MIT team develops AI that can predict heart failures from chest X-rays with up to 90% accuracy

Heart failures are complex conditions, and detecting them accurately can be even more complicated. Manual diagnoses made by doctors are often inaccurate or inconsistent. However, as with most challenging tasks requiring volumes of data, AI can lend a helping hand. An MIT team did just that by developing an AI system capable of analyzing X-rays to accurately anticipate the onset of certain types of heart failures.

The team of researchers hailing from the MIT Computer Science and Artificial Intelligence Lab (CSAIL) explained that the by detecting signs of excess fluid in lungs (a condition called pulmonary edema), they can determine heart failure severity on a four-level scale with a high degree of accuracy. This particular edema is one of the most outstanding signs of heart failure, and is normally only visible to the expert eye from an X-ray image. Even experts, however, can sometimes miss out on the subtle features necessary to identify the edema. This leads to inconsistent diagnoses, treatment plans, and a pretty chaotic operation.

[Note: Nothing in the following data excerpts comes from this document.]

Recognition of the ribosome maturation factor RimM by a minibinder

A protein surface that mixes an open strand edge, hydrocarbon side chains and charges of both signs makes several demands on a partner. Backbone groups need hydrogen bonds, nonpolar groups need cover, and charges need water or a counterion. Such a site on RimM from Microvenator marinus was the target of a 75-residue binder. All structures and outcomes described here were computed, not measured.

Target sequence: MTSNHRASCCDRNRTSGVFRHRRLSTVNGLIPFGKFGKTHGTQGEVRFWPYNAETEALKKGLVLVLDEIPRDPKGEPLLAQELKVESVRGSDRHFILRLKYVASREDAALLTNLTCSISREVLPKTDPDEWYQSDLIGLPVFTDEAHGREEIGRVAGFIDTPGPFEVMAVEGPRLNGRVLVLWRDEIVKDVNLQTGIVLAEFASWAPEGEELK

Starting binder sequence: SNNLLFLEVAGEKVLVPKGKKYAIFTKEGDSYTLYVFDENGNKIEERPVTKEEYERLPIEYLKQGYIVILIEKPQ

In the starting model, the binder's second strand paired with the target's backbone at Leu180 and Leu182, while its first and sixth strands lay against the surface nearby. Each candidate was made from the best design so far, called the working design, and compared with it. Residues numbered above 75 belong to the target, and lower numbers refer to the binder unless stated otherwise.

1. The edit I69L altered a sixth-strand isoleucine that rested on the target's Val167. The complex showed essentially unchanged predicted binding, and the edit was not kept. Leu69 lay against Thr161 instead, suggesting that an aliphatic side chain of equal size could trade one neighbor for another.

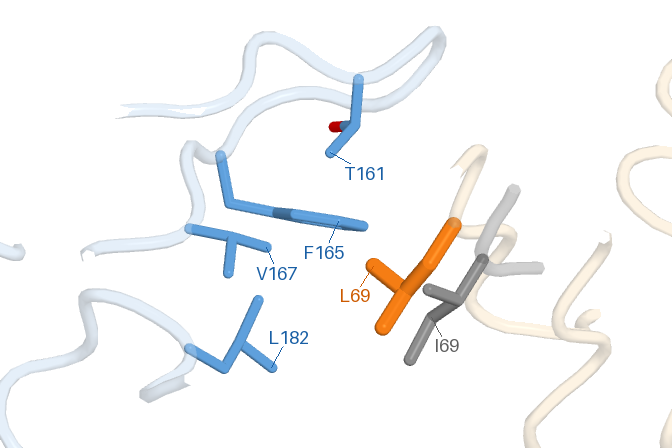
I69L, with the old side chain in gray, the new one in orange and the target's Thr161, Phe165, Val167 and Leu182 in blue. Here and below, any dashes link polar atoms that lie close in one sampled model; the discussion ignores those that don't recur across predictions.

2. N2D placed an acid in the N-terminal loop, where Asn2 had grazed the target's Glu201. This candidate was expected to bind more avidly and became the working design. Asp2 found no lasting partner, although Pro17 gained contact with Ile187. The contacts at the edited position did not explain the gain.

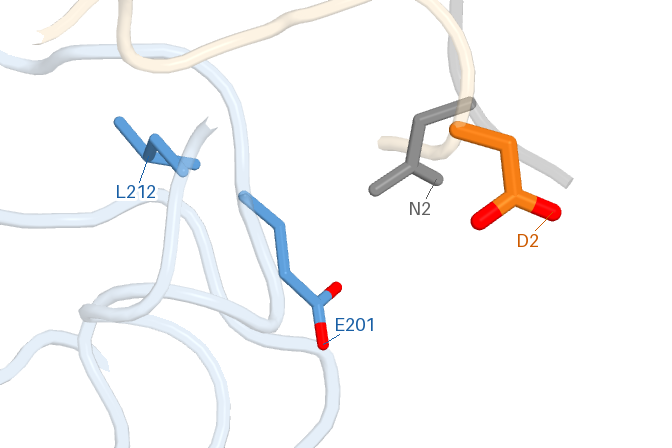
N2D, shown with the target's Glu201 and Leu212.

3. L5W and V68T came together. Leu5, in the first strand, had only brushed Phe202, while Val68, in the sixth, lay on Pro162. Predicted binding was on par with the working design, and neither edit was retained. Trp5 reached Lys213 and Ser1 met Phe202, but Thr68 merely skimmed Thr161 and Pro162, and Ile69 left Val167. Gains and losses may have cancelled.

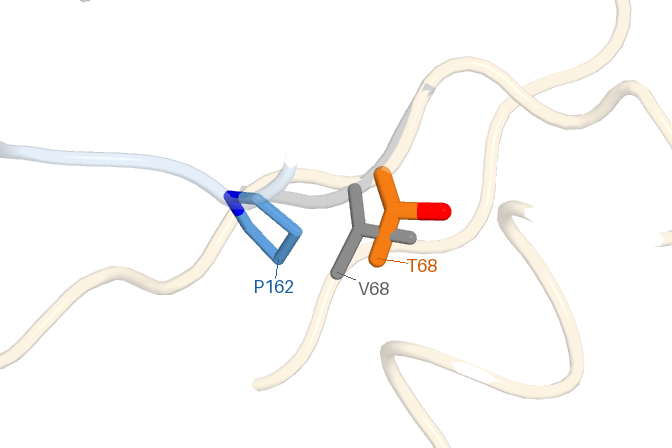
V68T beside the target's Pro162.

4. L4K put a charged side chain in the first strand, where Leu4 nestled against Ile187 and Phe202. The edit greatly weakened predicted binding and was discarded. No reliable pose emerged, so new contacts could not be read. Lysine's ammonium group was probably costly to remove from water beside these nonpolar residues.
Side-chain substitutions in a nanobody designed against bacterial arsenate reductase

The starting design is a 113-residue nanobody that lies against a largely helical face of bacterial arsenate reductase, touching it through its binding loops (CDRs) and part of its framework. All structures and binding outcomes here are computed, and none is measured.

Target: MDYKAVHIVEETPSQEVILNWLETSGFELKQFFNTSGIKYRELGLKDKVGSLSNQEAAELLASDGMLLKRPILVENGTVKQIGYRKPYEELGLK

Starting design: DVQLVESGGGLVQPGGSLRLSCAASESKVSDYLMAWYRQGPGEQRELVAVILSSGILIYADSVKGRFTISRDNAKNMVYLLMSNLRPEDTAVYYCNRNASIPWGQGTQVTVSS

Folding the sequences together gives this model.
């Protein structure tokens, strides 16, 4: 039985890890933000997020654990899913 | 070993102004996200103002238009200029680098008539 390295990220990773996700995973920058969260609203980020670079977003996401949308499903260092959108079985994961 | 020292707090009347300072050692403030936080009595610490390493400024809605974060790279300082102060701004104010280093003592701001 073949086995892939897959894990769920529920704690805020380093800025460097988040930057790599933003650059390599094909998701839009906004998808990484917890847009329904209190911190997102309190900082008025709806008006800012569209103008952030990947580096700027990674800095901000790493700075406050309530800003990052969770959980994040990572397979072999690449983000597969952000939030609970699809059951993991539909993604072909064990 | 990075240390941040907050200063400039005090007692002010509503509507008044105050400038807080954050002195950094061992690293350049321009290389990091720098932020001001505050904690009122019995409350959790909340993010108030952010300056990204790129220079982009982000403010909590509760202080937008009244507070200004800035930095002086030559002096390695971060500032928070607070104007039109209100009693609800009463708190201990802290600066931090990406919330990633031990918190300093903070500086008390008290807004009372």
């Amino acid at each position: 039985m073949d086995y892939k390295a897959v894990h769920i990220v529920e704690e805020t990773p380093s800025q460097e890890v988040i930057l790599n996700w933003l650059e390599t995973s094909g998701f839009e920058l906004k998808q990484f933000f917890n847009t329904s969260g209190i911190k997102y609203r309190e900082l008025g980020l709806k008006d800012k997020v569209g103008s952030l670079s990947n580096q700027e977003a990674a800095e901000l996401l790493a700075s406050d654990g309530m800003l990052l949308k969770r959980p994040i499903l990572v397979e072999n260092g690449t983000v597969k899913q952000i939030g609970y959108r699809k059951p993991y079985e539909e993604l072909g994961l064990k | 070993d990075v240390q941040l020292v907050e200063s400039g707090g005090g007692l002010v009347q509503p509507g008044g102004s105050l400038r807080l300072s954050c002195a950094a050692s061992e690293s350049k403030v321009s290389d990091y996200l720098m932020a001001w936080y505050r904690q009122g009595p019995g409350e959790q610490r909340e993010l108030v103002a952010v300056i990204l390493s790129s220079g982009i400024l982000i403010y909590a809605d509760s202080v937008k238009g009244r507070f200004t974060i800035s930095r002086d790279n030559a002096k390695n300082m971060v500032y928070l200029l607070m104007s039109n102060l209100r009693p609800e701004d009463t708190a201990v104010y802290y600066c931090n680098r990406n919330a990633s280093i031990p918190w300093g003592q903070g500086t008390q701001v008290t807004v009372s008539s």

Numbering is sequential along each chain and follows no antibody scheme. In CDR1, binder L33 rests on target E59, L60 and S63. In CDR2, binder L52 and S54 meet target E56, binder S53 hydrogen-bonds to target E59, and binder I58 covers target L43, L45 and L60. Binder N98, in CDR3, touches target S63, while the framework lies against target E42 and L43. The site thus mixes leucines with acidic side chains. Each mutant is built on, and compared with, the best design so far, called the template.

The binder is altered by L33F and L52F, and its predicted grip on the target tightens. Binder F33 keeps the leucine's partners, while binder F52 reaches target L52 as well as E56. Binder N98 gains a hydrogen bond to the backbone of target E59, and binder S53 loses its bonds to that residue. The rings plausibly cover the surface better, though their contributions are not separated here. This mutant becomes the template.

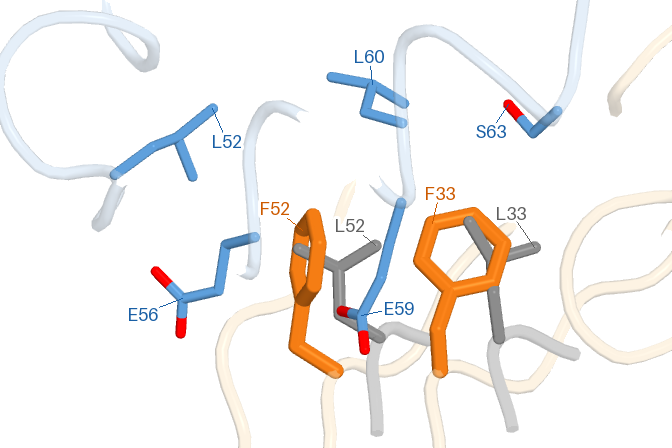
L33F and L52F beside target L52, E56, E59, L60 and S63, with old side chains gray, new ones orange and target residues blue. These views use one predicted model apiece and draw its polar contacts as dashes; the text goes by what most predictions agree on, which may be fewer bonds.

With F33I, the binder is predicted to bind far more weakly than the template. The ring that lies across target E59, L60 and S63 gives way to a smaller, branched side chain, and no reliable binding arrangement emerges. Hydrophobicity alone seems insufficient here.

The CSAIL team solves this problem by developing an AI model that is trained on a massive number of chest radiographs and their associated radiology reports, along with edema severity labels (ranging from 0 to 3, with 3 being the most severe condition). During the inference phase, the model attempts to calculate edema severity from the input image, and even from the given reports.

Training the model required a total of 377,110 chest radiographs along with 227,835 associated radiology reports. Once the severity labels were extracted from the reports, and a variety of filters were applied to narrow down the dataset to specific congestive heart failure cases, the team was left with a total of 247,425 image-text pairs for training purposes.

The model’s performance was evaluated on hundreds of image-text pairs, with a certified radiologist and a team of domain experts reviewing and correcting the predicted labels as needed. Once trained, the system was able to detect level-3 edemas with an impressive 90% accuracy, and the level-1 and level-2 edemas were classified with 82% and 81% accuracy respectively.

“We trained it to minimize the difference between the representations of the X-ray images and the text of the radiology reports, using the reports to improve the image interpretation … These correlations will be valuable for improving search through a large database of X-ray images and reports, to make retrospective analysis even more effective,” explained co-author and Ph.D. student Geeticka Chauhan.